_PROBLEM REQUIREMENTS_
Print, please, the line that contains "Q: How does R34K/R58Y, in" and each line after it to the end of the entries, unchanged and with nothing else.
======== DATASET EXTRACT ========
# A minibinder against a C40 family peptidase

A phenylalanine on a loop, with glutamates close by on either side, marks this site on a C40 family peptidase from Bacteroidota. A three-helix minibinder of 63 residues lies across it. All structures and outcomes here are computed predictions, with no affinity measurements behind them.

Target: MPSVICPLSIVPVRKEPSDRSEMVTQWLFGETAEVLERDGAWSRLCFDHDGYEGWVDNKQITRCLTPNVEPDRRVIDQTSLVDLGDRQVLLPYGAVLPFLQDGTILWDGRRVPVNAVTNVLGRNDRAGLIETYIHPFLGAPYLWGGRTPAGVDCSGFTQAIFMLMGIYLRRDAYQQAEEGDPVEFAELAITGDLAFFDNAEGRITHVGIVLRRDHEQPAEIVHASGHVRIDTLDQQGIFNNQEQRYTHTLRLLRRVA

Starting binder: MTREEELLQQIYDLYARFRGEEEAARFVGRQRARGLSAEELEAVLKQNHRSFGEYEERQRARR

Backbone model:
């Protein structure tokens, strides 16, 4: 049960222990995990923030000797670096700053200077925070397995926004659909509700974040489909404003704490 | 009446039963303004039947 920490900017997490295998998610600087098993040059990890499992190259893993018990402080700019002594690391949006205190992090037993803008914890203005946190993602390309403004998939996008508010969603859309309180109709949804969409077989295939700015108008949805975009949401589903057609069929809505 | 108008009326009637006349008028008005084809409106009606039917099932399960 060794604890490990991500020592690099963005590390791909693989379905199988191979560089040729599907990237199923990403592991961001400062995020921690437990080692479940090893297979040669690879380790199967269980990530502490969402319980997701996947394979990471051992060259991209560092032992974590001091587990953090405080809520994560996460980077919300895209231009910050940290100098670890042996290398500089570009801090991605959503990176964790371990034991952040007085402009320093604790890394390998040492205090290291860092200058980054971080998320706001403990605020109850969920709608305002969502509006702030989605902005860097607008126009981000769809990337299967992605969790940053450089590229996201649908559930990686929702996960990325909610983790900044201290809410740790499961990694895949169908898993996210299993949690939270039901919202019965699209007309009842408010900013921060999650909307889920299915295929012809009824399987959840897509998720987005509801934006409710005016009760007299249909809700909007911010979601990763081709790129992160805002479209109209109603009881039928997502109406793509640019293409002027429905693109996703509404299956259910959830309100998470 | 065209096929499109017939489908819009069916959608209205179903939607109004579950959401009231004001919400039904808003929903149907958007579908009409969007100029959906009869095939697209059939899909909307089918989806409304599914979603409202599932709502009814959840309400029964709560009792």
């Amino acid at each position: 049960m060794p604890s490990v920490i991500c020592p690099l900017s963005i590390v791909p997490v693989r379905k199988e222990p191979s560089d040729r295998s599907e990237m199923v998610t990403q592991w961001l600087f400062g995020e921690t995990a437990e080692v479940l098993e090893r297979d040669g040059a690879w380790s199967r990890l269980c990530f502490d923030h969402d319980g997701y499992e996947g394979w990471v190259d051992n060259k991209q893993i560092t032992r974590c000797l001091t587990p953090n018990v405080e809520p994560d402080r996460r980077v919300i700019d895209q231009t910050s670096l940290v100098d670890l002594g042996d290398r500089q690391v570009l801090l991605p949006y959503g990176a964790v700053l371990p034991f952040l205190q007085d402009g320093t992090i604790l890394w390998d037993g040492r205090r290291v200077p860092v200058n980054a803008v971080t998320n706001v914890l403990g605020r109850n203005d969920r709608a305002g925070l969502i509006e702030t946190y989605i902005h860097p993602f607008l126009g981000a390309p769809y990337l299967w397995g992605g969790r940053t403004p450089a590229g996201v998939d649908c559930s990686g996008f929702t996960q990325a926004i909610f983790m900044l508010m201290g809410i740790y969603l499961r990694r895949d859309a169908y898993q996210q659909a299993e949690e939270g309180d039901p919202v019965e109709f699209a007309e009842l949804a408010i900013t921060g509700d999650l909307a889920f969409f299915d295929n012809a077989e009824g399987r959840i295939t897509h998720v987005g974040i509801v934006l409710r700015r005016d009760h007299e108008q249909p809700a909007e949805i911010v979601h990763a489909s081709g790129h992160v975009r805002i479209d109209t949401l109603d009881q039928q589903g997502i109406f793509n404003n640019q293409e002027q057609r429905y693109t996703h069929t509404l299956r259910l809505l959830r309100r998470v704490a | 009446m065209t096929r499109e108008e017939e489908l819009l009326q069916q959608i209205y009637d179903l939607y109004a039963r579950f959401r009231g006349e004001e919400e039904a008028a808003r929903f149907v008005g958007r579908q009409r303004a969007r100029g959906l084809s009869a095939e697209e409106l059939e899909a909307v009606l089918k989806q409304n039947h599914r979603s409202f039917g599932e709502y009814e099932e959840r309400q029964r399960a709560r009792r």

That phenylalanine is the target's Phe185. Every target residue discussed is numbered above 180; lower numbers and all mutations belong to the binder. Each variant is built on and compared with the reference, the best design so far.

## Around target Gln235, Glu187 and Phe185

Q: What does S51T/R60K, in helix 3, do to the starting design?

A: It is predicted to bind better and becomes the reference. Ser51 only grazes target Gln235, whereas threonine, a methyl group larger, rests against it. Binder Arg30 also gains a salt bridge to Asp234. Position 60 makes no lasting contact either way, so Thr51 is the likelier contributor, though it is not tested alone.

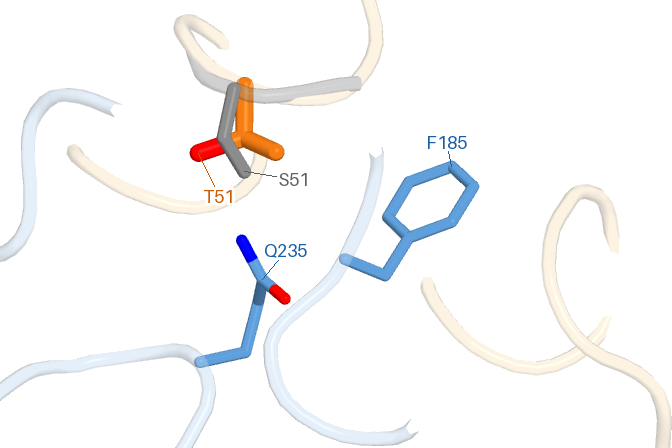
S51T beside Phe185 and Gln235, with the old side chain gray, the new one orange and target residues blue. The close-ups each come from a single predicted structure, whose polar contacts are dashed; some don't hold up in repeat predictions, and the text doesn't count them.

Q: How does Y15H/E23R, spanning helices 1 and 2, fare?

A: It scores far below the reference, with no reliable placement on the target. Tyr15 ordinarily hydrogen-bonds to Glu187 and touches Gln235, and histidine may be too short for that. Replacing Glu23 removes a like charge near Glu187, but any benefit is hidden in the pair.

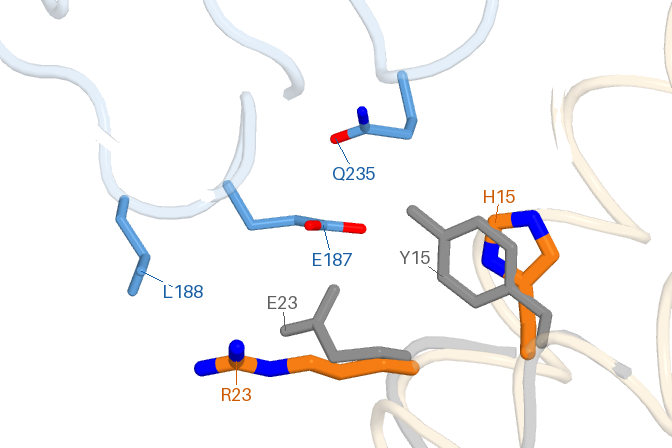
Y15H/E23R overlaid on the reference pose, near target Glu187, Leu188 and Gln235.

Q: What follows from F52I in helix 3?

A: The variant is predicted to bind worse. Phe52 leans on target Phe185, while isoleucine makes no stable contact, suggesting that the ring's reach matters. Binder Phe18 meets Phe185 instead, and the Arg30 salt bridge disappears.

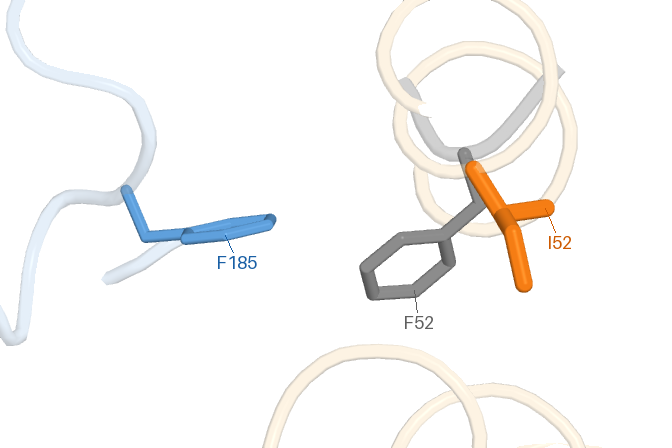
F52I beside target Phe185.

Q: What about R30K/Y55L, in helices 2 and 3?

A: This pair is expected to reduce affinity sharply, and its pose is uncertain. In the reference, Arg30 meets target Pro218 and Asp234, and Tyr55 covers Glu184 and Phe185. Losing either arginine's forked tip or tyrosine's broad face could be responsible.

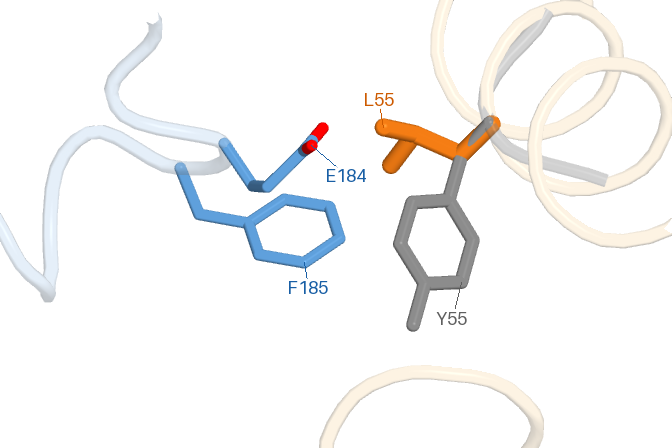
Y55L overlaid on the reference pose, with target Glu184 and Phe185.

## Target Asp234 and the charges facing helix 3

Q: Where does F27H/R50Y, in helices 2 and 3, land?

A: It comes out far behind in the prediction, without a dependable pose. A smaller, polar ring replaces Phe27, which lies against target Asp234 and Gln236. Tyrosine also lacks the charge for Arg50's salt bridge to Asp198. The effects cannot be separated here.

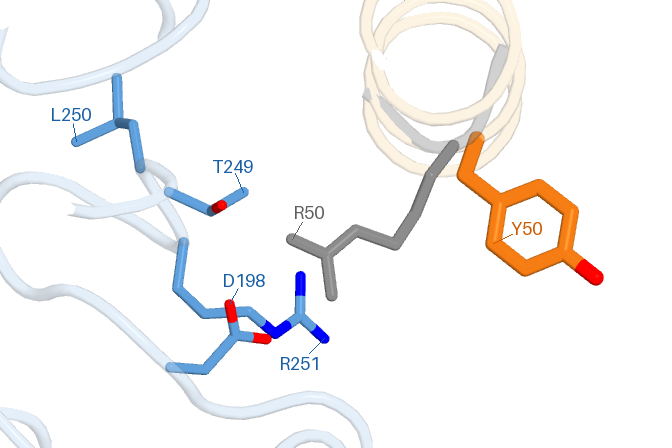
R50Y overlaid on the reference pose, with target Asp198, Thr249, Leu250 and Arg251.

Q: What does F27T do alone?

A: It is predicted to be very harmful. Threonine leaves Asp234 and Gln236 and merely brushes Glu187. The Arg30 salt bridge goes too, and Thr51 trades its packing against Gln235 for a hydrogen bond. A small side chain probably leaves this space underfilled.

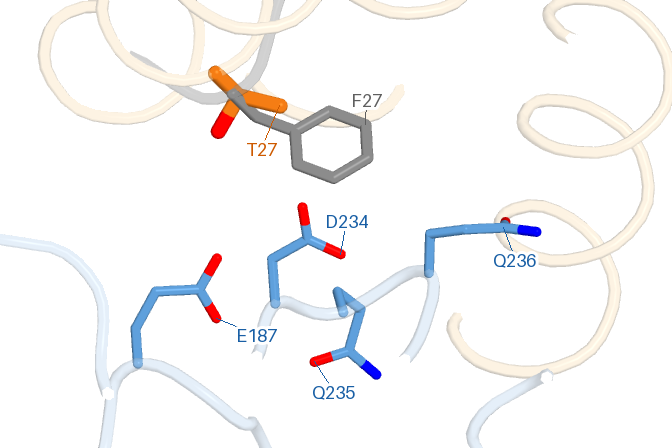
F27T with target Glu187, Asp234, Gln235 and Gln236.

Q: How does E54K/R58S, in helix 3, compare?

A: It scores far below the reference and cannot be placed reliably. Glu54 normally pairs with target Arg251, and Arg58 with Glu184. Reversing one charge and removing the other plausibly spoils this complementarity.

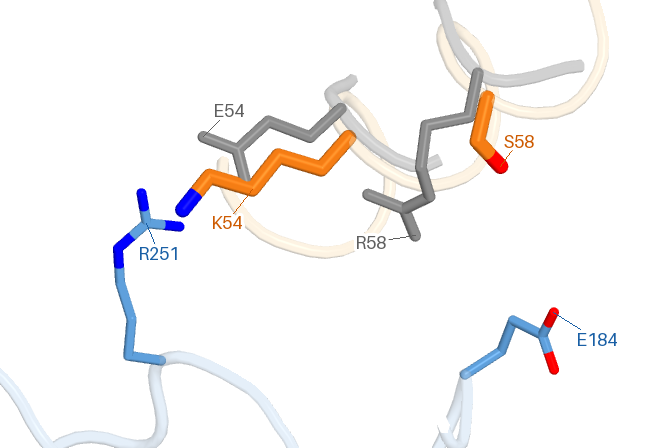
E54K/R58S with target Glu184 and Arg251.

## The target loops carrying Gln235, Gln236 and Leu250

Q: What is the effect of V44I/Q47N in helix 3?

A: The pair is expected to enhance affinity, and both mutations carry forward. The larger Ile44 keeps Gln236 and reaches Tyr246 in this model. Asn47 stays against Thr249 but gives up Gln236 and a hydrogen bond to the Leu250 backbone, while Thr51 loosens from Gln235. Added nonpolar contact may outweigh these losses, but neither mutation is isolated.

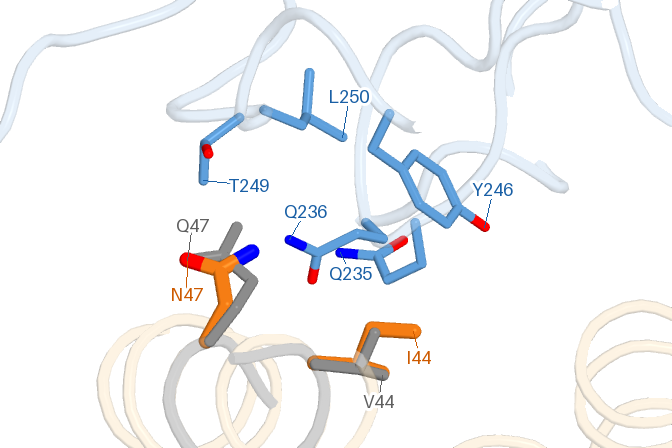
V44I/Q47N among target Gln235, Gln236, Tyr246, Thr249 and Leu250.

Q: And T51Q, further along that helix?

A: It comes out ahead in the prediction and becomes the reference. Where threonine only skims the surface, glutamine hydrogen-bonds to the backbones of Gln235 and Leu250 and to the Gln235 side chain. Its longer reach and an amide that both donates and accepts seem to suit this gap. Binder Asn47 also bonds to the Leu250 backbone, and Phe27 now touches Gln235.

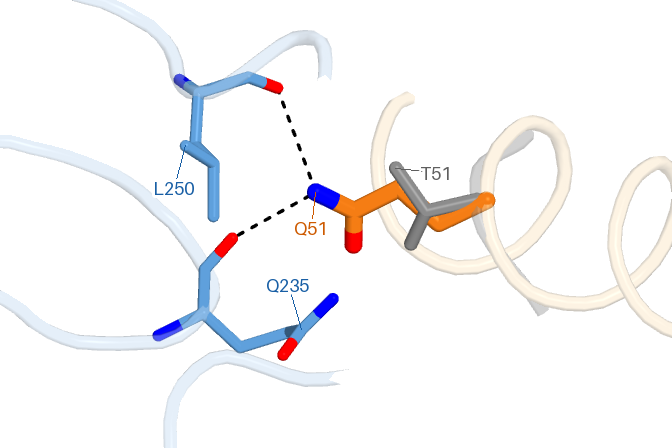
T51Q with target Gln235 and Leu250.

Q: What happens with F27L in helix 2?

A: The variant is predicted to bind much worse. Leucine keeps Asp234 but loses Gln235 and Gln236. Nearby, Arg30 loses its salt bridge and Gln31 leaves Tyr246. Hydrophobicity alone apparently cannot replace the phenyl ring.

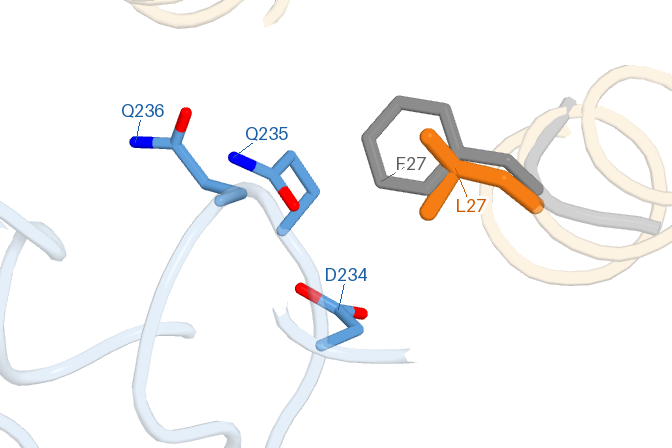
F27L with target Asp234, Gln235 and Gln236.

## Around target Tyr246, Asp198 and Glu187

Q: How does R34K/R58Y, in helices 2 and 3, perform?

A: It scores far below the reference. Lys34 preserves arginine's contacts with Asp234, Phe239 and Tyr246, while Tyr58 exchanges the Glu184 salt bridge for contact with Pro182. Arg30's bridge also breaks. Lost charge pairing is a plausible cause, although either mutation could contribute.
========
_TASK RESPONSE_
Q: How does R34K/R58Y, in helices 2 and 3, perform?

A: It scores far below the reference. Lys34 preserves arginine's contacts with Asp234, Phe239 and Tyr246, while Tyr58 exchanges the Glu184 salt bridge for contact with Pro182. Arg30's bridge also breaks. Lost charge pairing is a plausible cause, although either mutation could contribute.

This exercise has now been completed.